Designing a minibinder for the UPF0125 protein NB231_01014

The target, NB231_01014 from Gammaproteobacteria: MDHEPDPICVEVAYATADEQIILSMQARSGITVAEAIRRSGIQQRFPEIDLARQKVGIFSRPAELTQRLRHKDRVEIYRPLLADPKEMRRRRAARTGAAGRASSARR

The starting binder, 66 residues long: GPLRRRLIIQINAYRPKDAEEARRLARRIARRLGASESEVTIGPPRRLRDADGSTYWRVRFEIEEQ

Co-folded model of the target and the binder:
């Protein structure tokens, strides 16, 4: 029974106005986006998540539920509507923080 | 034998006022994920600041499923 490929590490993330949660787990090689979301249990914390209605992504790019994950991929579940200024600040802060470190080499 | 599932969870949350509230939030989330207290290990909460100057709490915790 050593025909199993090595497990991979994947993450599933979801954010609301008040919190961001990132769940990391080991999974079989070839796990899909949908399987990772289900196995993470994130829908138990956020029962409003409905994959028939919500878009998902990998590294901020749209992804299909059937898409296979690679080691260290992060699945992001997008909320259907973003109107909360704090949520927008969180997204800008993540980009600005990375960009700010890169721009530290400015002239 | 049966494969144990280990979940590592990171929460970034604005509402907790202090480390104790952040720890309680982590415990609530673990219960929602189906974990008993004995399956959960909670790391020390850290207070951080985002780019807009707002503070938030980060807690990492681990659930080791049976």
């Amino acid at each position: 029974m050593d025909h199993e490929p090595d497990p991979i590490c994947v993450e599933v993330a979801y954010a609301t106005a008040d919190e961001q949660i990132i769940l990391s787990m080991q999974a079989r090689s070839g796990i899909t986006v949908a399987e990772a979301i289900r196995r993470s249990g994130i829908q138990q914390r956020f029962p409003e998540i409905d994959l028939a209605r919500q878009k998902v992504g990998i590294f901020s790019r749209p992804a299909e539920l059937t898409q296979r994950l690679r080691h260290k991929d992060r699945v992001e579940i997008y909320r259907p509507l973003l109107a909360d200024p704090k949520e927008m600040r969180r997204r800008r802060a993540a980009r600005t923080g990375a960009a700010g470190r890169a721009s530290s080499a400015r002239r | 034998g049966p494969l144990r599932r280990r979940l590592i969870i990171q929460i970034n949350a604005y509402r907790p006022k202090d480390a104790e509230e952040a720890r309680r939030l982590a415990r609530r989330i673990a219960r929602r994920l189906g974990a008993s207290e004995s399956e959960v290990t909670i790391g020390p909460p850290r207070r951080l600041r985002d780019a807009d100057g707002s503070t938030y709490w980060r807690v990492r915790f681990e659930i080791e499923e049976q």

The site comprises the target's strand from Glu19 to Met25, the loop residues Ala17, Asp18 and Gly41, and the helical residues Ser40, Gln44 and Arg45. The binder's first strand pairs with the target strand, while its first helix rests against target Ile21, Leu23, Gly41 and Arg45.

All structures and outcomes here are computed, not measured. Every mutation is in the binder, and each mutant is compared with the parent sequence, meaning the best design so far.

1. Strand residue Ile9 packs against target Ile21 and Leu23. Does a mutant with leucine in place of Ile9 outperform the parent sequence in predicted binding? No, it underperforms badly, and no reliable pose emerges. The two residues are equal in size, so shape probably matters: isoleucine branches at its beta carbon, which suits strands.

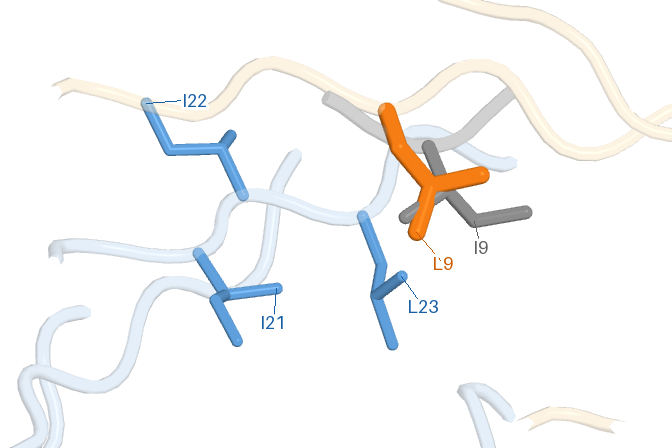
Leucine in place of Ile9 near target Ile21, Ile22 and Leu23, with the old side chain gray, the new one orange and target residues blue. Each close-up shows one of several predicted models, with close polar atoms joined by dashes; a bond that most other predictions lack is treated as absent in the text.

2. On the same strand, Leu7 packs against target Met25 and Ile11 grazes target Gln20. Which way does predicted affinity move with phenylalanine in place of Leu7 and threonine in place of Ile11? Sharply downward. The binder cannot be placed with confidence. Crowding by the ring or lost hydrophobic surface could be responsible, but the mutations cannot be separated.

◆ ◆ ◆ ◆ ◆ ◆ ◆

What is needed: Retype the records above exactly, from their first line through the line that contains "structure tokens, strides", and stop there.

Output for this task:
Designing a minibinder for the UPF0125 protein NB231_01014

The target, NB231_01014 from Gammaproteobacteria: MDHEPDPICVEVAYATADEQIILSMQARSGITVAEAIRRSGIQQRFPEIDLARQKVGIFSRPAELTQRLRHKDRVEIYRPLLADPKEMRRRRAARTGAAGRASSARR

The starting binder, 66 residues long: GPLRRRLIIQINAYRPKDAEEARRLARRIARRLGASESEVTIGPPRRLRDADGSTYWRVRFEIEEQ

Co-folded model of the target and the binder:
């Protein structure tokens, strides 16, 4: 029974106005986006998540539920509507923080 | 034998006022994920600041499923 490929590490993330949660787990090689979301249990914390209605992504790019994950991929579940200024600040802060470190080499 | 599932969870949350509230939030989330207290290990909460100057709490915790 050593025909199993090595497990991979994947993450599933979801954010609301008040919190961001990132769940990391080991999974079989070839796990899909949908399987990772289900196995993470994130829908138990956020029962409003409905994959028939919500878009998902990998590294901020749209992804299909059937898409296979690679080691260290992060699945992001997008909320259907973003109107909360704090949520927008969180997204800008993540980009600005990375960009700010890169721009530290400015002239 | 049966494969144990280990979940590592990171929460970034604005509402907790202090480390104790952040720890309680982590415990609530673990219960929602189906974990008993004995399956959960909670790391020390850290207070951080985002780019807009707002503070938030980060807690990492681990659930080791049976």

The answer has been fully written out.